**Prompt**.
Retype the entries exactly, but skip the pictures.

**Source data**.
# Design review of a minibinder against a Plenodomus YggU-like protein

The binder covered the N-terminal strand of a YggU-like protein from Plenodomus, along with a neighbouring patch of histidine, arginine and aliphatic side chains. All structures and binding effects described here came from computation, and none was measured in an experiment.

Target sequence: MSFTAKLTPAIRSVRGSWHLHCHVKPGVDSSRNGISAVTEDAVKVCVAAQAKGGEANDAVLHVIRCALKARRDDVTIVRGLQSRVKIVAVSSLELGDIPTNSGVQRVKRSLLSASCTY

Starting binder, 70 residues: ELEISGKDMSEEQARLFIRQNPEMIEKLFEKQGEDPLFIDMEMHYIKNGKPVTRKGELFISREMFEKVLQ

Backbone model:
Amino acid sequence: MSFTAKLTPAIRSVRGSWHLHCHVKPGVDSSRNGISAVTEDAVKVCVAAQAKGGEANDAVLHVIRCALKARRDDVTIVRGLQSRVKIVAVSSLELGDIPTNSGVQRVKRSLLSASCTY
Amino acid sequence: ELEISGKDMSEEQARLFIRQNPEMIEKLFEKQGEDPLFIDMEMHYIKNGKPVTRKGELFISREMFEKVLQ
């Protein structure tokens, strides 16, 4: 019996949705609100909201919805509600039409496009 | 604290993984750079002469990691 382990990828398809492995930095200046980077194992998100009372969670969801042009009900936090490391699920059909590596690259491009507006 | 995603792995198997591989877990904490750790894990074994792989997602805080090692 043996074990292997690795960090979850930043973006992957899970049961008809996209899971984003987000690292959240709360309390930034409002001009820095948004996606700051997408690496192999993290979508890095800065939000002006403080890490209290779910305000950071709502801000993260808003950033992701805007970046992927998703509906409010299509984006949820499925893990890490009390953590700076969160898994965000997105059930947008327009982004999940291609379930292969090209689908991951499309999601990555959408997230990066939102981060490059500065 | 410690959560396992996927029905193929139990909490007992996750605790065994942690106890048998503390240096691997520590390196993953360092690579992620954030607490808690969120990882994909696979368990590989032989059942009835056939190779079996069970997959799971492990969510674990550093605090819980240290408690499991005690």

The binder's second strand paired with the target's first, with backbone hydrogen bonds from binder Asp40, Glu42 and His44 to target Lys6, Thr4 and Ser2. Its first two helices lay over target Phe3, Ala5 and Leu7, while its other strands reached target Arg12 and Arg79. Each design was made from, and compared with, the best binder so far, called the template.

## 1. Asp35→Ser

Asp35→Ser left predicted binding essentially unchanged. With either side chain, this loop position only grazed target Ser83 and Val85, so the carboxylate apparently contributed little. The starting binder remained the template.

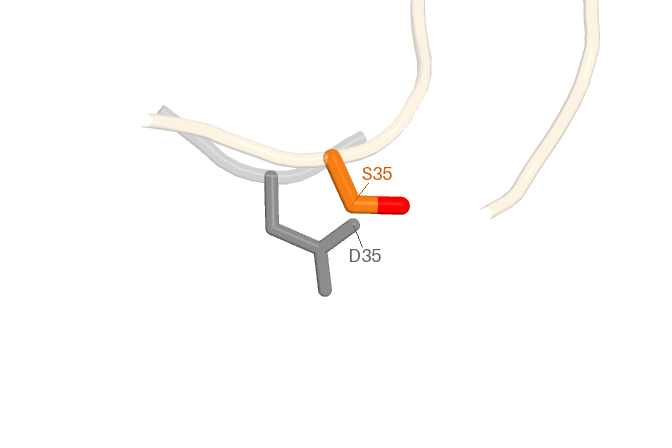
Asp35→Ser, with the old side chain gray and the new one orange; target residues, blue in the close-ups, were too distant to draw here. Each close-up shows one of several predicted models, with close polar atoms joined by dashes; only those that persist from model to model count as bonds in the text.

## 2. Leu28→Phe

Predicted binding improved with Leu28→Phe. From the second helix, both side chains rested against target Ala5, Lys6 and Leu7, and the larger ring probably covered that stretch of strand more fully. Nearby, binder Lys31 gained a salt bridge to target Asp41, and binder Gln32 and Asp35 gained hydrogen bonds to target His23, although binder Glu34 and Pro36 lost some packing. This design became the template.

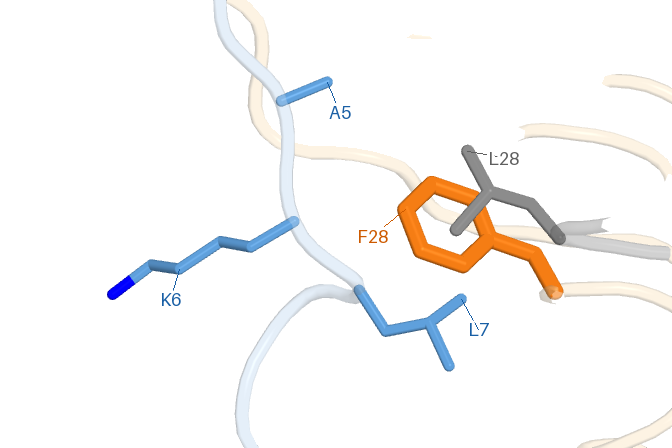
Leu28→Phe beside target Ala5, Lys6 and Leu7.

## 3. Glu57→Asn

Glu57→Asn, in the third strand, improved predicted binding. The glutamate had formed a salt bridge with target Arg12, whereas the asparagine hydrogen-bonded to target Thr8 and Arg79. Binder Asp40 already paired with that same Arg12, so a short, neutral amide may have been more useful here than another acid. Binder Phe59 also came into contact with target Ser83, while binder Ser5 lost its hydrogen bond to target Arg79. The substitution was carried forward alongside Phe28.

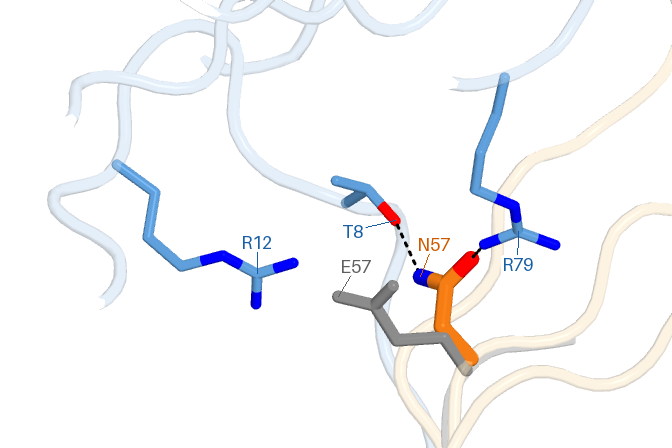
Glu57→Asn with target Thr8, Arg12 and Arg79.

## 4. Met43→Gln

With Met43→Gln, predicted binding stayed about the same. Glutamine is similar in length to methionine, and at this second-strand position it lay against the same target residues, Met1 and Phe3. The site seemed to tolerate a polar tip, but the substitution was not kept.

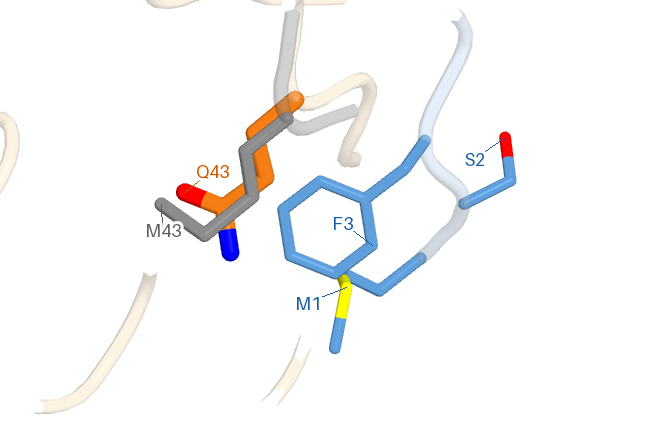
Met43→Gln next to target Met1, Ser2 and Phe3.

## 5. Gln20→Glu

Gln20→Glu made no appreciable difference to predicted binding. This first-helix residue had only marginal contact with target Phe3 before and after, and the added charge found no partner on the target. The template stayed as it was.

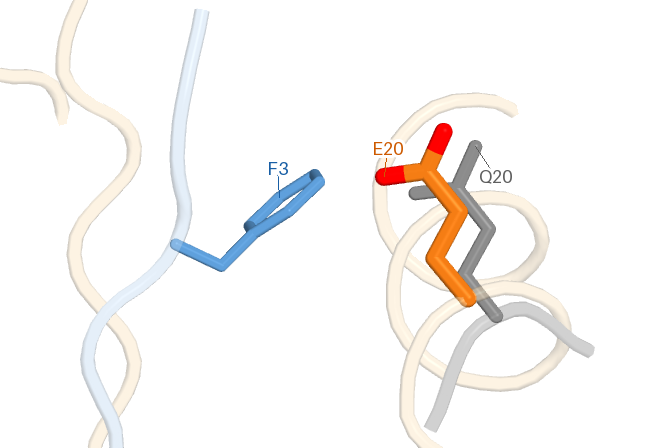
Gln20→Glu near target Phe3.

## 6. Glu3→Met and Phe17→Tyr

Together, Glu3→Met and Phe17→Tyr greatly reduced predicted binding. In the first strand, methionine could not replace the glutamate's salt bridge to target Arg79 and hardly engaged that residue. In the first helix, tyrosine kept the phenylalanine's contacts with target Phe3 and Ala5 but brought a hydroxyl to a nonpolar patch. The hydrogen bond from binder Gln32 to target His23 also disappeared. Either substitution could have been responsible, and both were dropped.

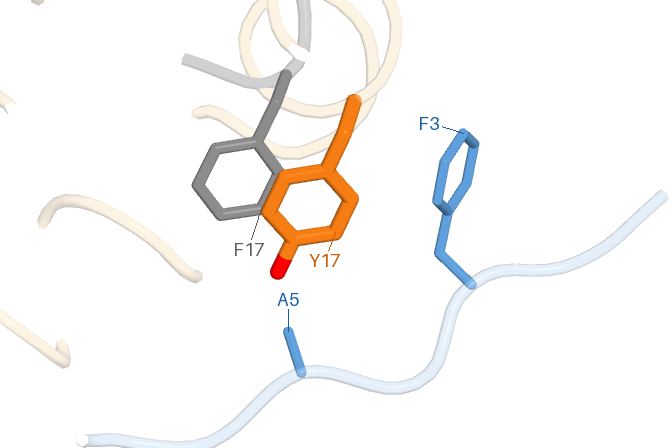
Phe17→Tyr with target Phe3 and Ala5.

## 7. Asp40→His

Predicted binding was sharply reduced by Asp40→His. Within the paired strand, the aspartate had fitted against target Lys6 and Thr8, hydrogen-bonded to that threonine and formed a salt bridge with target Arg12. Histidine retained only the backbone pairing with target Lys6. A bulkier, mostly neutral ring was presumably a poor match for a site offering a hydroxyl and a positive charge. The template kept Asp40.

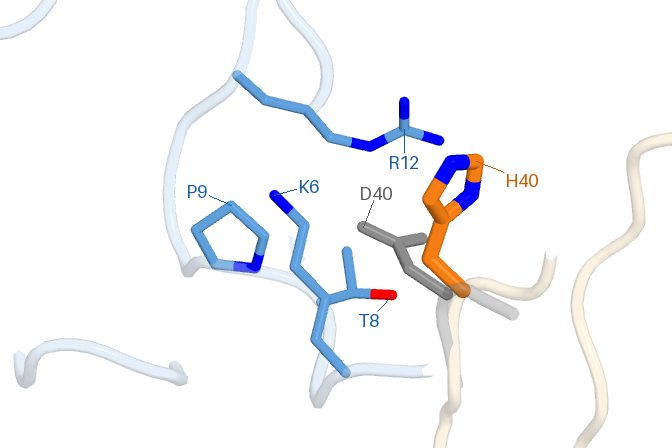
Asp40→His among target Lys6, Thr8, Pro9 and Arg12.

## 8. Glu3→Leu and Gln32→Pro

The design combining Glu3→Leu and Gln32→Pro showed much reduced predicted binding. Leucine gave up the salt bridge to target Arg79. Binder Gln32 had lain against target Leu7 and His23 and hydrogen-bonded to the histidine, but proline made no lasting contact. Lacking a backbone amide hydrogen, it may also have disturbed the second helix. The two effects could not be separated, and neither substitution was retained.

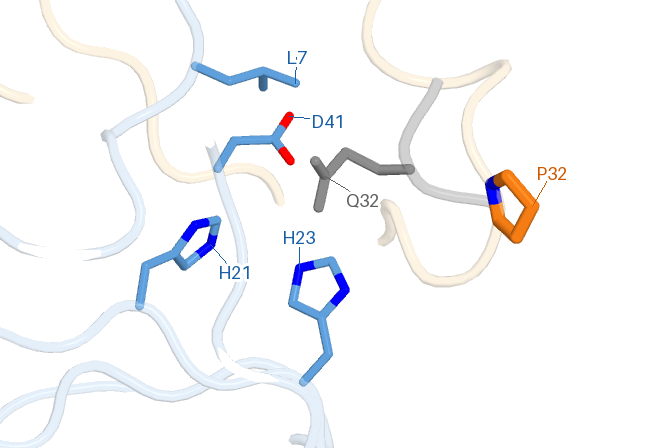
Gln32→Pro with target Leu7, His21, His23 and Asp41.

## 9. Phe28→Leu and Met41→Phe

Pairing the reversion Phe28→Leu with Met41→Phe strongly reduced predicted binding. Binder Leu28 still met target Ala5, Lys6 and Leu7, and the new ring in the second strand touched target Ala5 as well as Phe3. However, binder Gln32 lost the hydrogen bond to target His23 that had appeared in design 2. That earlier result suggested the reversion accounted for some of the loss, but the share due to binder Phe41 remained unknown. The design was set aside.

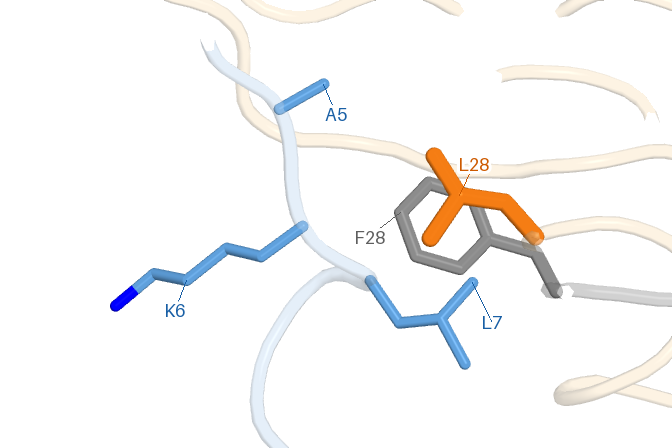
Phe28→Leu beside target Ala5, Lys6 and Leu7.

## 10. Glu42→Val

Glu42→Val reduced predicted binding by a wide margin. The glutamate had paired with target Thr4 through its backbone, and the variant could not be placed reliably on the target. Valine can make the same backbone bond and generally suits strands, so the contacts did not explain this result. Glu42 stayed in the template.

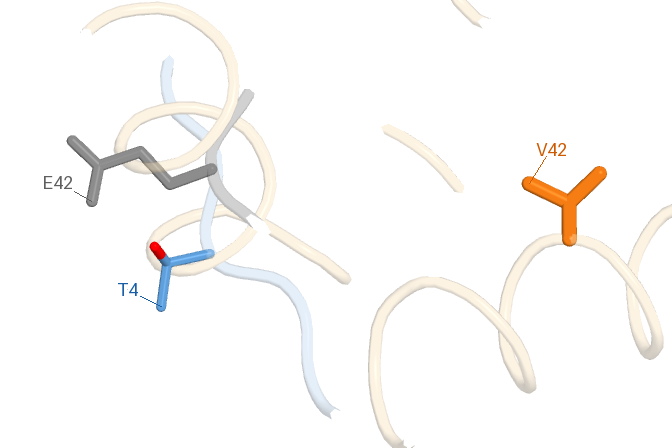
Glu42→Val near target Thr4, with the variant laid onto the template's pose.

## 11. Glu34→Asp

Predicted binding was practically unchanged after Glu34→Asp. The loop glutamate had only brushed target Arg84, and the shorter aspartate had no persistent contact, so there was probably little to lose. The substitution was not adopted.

**Answer to this task**.
# Design review of a minibinder against a Plenodomus YggU-like protein

The binder covered the N-terminal strand of a YggU-like protein from Plenodomus, along with a neighbouring patch of histidine, arginine and aliphatic side chains. All structures and binding effects described here came from computation, and none was measured in an experiment.

Target sequence: MSFTAKLTPAIRSVRGSWHLHCHVKPGVDSSRNGISAVTEDAVKVCVAAQAKGGEANDAVLHVIRCALKARRDDVTIVRGLQSRVKIVAVSSLELGDIPTNSGVQRVKRSLLSASCTY

Starting binder, 70 residues: ELEISGKDMSEEQARLFIRQNPEMIEKLFEKQGEDPLFIDMEMHYIKNGKPVTRKGELFISREMFEKVLQ

Backbone model:
Amino acid sequence: MSFTAKLTPAIRSVRGSWHLHCHVKPGVDSSRNGISAVTEDAVKVCVAAQAKGGEANDAVLHVIRCALKARRDDVTIVRGLQSRVKIVAVSSLELGDIPTNSGVQRVKRSLLSASCTY
Amino acid sequence: ELEISGKDMSEEQARLFIRQNPEMIEKLFEKQGEDPLFIDMEMHYIKNGKPVTRKGELFISREMFEKVLQ
């Protein structure tokens, strides 16, 4: 019996949705609100909201919805509600039409496009 | 604290993984750079002469990691 382990990828398809492995930095200046980077194992998100009372969670969801042009009900936090490391699920059909590596690259491009507006 | 995603792995198997591989877990904490750790894990074994792989997602805080090692 043996074990292997690795960090979850930043973006992957899970049961008809996209899971984003987000690292959240709360309390930034409002001009820095948004996606700051997408690496192999993290979508890095800065939000002006403080890490209290779910305000950071709502801000993260808003950033992701805007970046992927998703509906409010299509984006949820499925893990890490009390953590700076969160898994965000997105059930947008327009982004999940291609379930292969090209689908991951499309999601990555959408997230990066939102981060490059500065 | 410690959560396992996927029905193929139990909490007992996750605790065994942690106890048998503390240096691997520590390196993953360092690579992620954030607490808690969120990882994909696979368990590989032989059942009835056939190779079996069970997959799971492990969510674990550093605090819980240290408690499991005690």

The binder's second strand paired with the target's first, with backbone hydrogen bonds from binder Asp40, Glu42 and His44 to target Lys6, Thr4 and Ser2. Its first two helices lay over target Phe3, Ala5 and Leu7, while its other strands reached target Arg12 and Arg79. Each design was made from, and compared with, the best binder so far, called the template.

## 1. Asp35→Ser

Asp35→Ser left predicted binding essentially unchanged. With either side chain, this loop position only grazed target Ser83 and Val85, so the carboxylate apparently contributed little. The starting binder remained the template.

Asp35→Ser, with the old side chain gray and the new one orange; target residues, blue in the close-ups, were too distant to draw here. Each close-up shows one of several predicted models, with close polar atoms joined by dashes; only those that persist from model to model count as bonds in the text.

## 2. Leu28→Phe

Predicted binding improved with Leu28→Phe. From the second helix, both side chains rested against target Ala5, Lys6 and Leu7, and the larger ring probably covered that stretch of strand more fully. Nearby, binder Lys31 gained a salt bridge to target Asp41, and binder Gln32 and Asp35 gained hydrogen bonds to target His23, although binder Glu34 and Pro36 lost some packing. This design became the template.

Leu28→Phe beside target Ala5, Lys6 and Leu7.

## 3. Glu57→Asn

Glu57→Asn, in the third strand, improved predicted binding. The glutamate had formed a salt bridge with target Arg12, whereas the asparagine hydrogen-bonded to target Thr8 and Arg79. Binder Asp40 already paired with that same Arg12, so a short, neutral amide may have been more useful here than another acid. Binder Phe59 also came into contact with target Ser83, while binder Ser5 lost its hydrogen bond to target Arg79. The substitution was carried forward alongside Phe28.

Glu57→Asn with target Thr8, Arg12 and Arg79.

## 4. Met43→Gln

With Met43→Gln, predicted binding stayed about the same. Glutamine is similar in length to methionine, and at this second-strand position it lay against the same target residues, Met1 and Phe3. The site seemed to tolerate a polar tip, but the substitution was not kept.

Met43→Gln next to target Met1, Ser2 and Phe3.

## 5. Gln20→Glu

Gln20→Glu made no appreciable difference to predicted binding. This first-helix residue had only marginal contact with target Phe3 before and after, and the added charge found no partner on the target. The template stayed as it was.

Gln20→Glu near target Phe3.

## 6. Glu3→Met and Phe17→Tyr

Together, Glu3→Met and Phe17→Tyr greatly reduced predicted binding. In the first strand, methionine could not replace the glutamate's salt bridge to target Arg79 and hardly engaged that residue. In the first helix, tyrosine kept the phenylalanine's contacts with target Phe3 and Ala5 but brought a hydroxyl to a nonpolar patch. The hydrogen bond from binder Gln32 to target His23 also disappeared. Either substitution could have been responsible, and both were dropped.

Phe17→Tyr with target Phe3 and Ala5.

## 7. Asp40→His

Predicted binding was sharply reduced by Asp40→His. Within the paired strand, the aspartate had fitted against target Lys6 and Thr8, hydrogen-bonded to that threonine and formed a salt bridge with target Arg12. Histidine retained only the backbone pairing with target Lys6. A bulkier, mostly neutral ring was presumably a poor match for a site offering a hydroxyl and a positive charge. The template kept Asp40.

Asp40→His among target Lys6, Thr8, Pro9 and Arg12.

## 8. Glu3→Leu and Gln32→Pro

The design combining Glu3→Leu and Gln32→Pro showed much reduced predicted binding. Leucine gave up the salt bridge to target Arg79. Binder Gln32 had lain against target Leu7 and His23 and hydrogen-bonded to the histidine, but proline made no lasting contact. Lacking a backbone amide hydrogen, it may also have disturbed the second helix. The two effects could not be separated, and neither substitution was retained.

Gln32→Pro with target Leu7, His21, His23 and Asp41.

## 9. Phe28→Leu and Met41→Phe

Pairing the reversion Phe28→Leu with Met41→Phe strongly reduced predicted binding. Binder Leu28 still met target Ala5, Lys6 and Leu7, and the new ring in the second strand touched target Ala5 as well as Phe3. However, binder Gln32 lost the hydrogen bond to target His23 that had appeared in design 2. That earlier result suggested the reversion accounted for some of the loss, but the share due to binder Phe41 remained unknown. The design was set aside.

Phe28→Leu beside target Ala5, Lys6 and Leu7.

## 10. Glu42→Val

Glu42→Val reduced predicted binding by a wide margin. The glutamate had paired with target Thr4 through its backbone, and the variant could not be placed reliably on the target. Valine can make the same backbone bond and generally suits strands, so the contacts did not explain this result. Glu42 stayed in the template.

Glu42→Val near target Thr4, with the variant laid onto the template's pose.

## 11. Glu34→Asp

Predicted binding was practically unchanged after Glu34→Asp. The loop glutamate had only brushed target Arg84, and the shorter aspartate had no persistent contact, so there was probably little to lose. The substitution was not adopted.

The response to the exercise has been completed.